In Associations Now, Newton Holt interviews Stephen M.R. Covey (son of the other Stephen Covey), who has a book out about trust in the business world. I particularly liked his response to Newton’s question about how to talk about trust to utilitarian people who see trust as “soft.”
More than anything, the trust message needs to be framed to the ultra-utilitarian, and to all of us, in economic terms rather than in moral terms. The economics of trust are as follows: Trust always affects two measurable outcomes—speed and cost. When trust goes down in a relationship or in a company, speed goes down and cost goes up. This is a tax, whereas the opposite is true as well: When trust goes up in a relationship or in a company, speed also goes up, and cost comes down. This is a dividend. It’s that simple, that real, that predictable.
I’ve written about trust in a few different places—most recently in an article with Madelyn Blair for the Journal of Association Leadership. But I also did an academic paper on it during my graduate studies in conflict resolution, and one point from that paper has always stood out for me.
We use trust (and distrust) to deal with complexity. As we move through the world, we know that anything might happen. The “other” (person, company, coworker, etc.) might act against your interests or they might not. They might do as they say they will, or they might not. We can’t account for all possibilities (it’s too complex), so trust simply eliminates some of the possibilities. But so does distrust. Distrust isn’t just the absence of trust, it is the functional equivalent of trust. It reduces the complexity, but by choosing the “negative” path for the other.
That’s where the speed issue arises. By choosing the negative path, you then have to do all kinds of extra work to protect yourself. That takes time and money in organizations. Trust (assuming the “positive” path for the other) then frees up time and money because you don’t have to protect yourself as much. This is why trust is such a valuable thing. Everyone has less time these days, so maintaining high trust can be a huge competitive advantage.
Good stuff and I’m a believer. And it looks like the beginnings of a dialogue we can begin with our utilitarian peers. The ‘economics’ of trust might have an equation associated with it. I don’t suppose there is more to the article that offers proof of concept? The utilitarians among us are also the ones who desire proof over faith.
Yep! The author says:
The data is overwhelming. A Watson Wyatt study showed that high-trust organizations outperformed low-trust organizations in total return to shareholders by 286 percent. The “100 Best Companies to work For [as ranked by Fortune Magazine, of which mutual trust is the primary defining characteristic, outperformed the S&P 500 by over 400 percent over a seven year period. (and there’s more).

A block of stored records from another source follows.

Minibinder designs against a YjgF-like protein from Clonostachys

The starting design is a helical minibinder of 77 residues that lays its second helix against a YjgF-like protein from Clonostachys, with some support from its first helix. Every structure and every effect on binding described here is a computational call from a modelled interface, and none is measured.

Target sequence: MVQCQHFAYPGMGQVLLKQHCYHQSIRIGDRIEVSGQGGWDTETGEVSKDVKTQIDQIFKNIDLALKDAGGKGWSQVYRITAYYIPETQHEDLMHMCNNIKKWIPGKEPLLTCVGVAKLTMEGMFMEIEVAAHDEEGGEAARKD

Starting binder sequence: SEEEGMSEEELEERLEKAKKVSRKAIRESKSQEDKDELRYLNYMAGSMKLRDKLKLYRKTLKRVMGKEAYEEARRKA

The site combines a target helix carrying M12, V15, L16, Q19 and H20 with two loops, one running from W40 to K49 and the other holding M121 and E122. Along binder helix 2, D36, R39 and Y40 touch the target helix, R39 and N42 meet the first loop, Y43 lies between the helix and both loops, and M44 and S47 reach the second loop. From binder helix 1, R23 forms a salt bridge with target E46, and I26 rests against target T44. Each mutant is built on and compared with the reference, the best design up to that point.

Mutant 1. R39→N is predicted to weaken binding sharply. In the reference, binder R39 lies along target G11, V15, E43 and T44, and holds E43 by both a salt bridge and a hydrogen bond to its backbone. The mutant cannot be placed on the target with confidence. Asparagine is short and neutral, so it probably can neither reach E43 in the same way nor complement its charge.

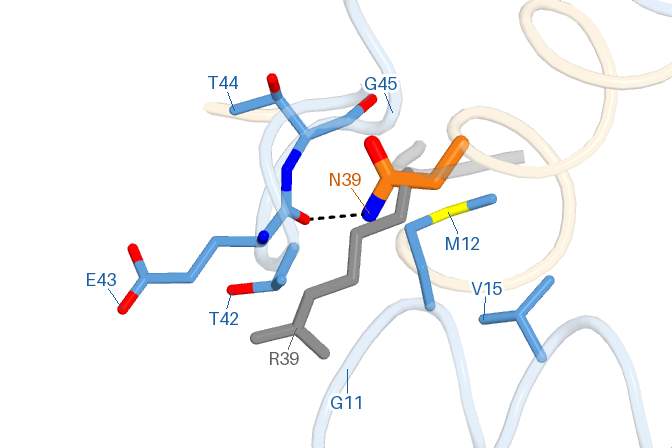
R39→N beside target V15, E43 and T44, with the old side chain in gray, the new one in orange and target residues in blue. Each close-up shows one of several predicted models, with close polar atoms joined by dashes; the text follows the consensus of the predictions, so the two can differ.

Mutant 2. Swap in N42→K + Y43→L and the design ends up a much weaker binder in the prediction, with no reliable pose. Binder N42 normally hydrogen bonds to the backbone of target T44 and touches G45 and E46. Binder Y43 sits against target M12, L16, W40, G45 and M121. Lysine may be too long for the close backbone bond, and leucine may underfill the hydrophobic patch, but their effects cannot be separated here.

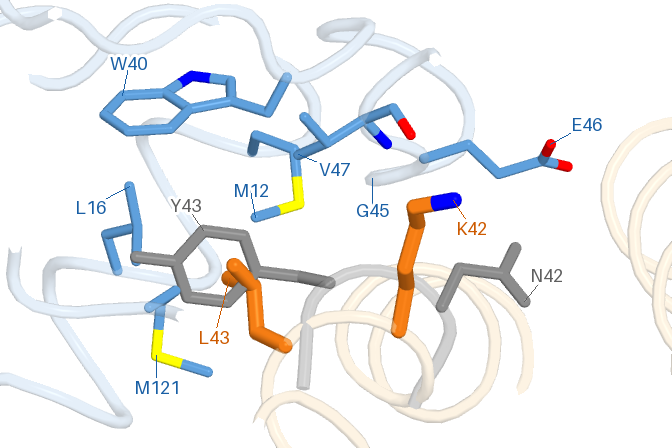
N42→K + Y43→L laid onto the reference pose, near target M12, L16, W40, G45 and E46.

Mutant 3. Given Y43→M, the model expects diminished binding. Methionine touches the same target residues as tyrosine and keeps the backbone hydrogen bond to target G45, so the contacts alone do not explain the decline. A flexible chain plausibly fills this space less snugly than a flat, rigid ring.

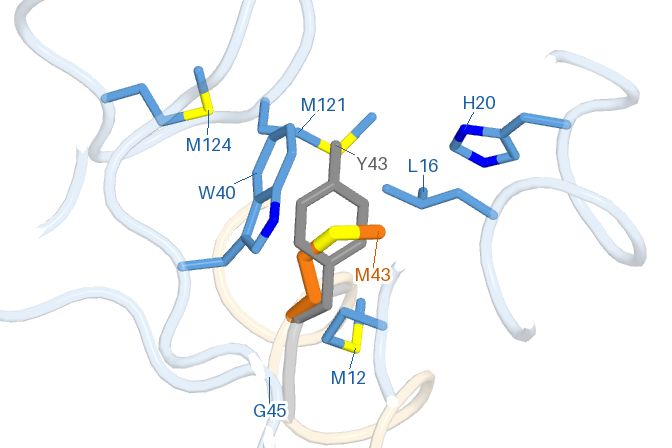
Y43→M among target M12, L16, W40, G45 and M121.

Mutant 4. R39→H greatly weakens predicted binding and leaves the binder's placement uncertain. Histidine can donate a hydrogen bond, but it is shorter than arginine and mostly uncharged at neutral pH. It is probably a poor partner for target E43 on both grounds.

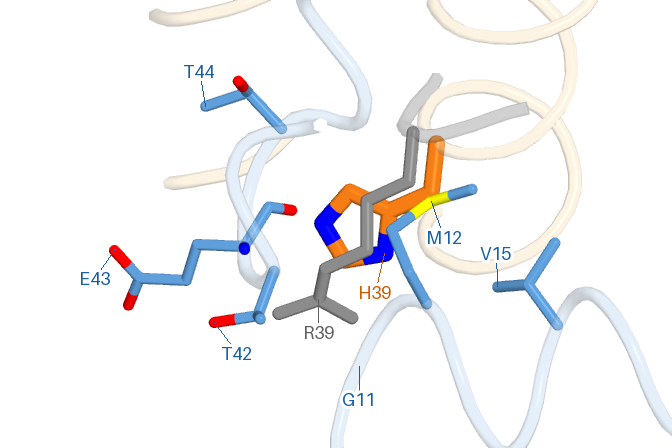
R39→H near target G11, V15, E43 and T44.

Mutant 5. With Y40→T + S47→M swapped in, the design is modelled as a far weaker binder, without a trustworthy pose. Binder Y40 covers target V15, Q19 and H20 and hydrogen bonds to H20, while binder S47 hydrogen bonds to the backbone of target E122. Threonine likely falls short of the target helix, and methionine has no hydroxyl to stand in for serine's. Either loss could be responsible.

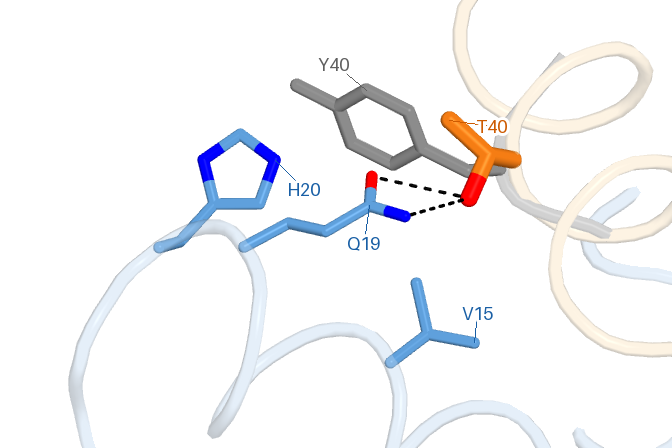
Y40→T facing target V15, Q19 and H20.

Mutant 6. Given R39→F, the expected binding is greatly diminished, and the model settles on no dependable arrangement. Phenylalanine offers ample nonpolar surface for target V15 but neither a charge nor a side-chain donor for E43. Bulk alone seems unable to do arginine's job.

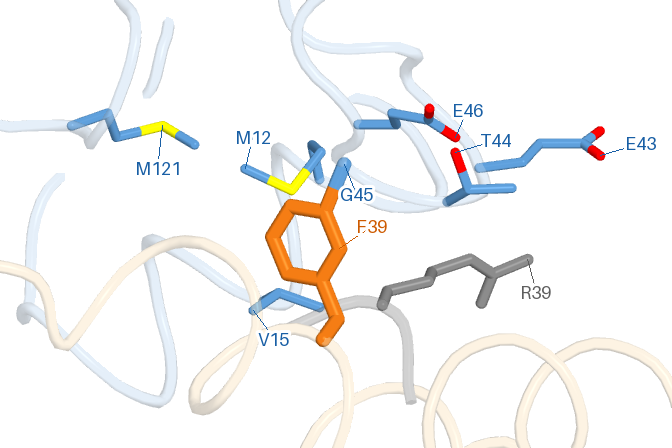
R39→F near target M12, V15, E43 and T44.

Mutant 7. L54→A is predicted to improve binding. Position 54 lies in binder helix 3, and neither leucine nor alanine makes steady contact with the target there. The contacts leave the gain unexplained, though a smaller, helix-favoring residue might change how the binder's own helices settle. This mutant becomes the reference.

Oh for goodness sake…Jamie, you should have just said, “Look at the link that I lovingly placed in the post so stooges like you can read the full article for yourself.” 🙂 It’s truly is a great interview from Newton. Yet another book to add to my wish list.
Hey–we aim to please! 🙂
Hi, Jamie–very glad you enjoyed the article! I’d highly recommend the book to anyone who is skeptical about the role such so-called “soft” elements play in business relationships. Covey’s argument isn’t just compelling; he also has an empirical as well as rhetorical basis to stand on, as the Watson Wyatt numbers show. Check out his website, http://www.speedoftrust.com. Lots of complementary material there to go along with the book.
Newton and Jamie, I extend the deepest thank you for your support of The SPEED of Trust. We are on a mission and you are certainly creating waves. Stay in touch as the best is yet to come!
Newton and Jamie, I extend the deepest thank you for your support of The SPEED of Trust. We are on a mission and you are certainly creating waves. Stay in touch as the best is yet to come!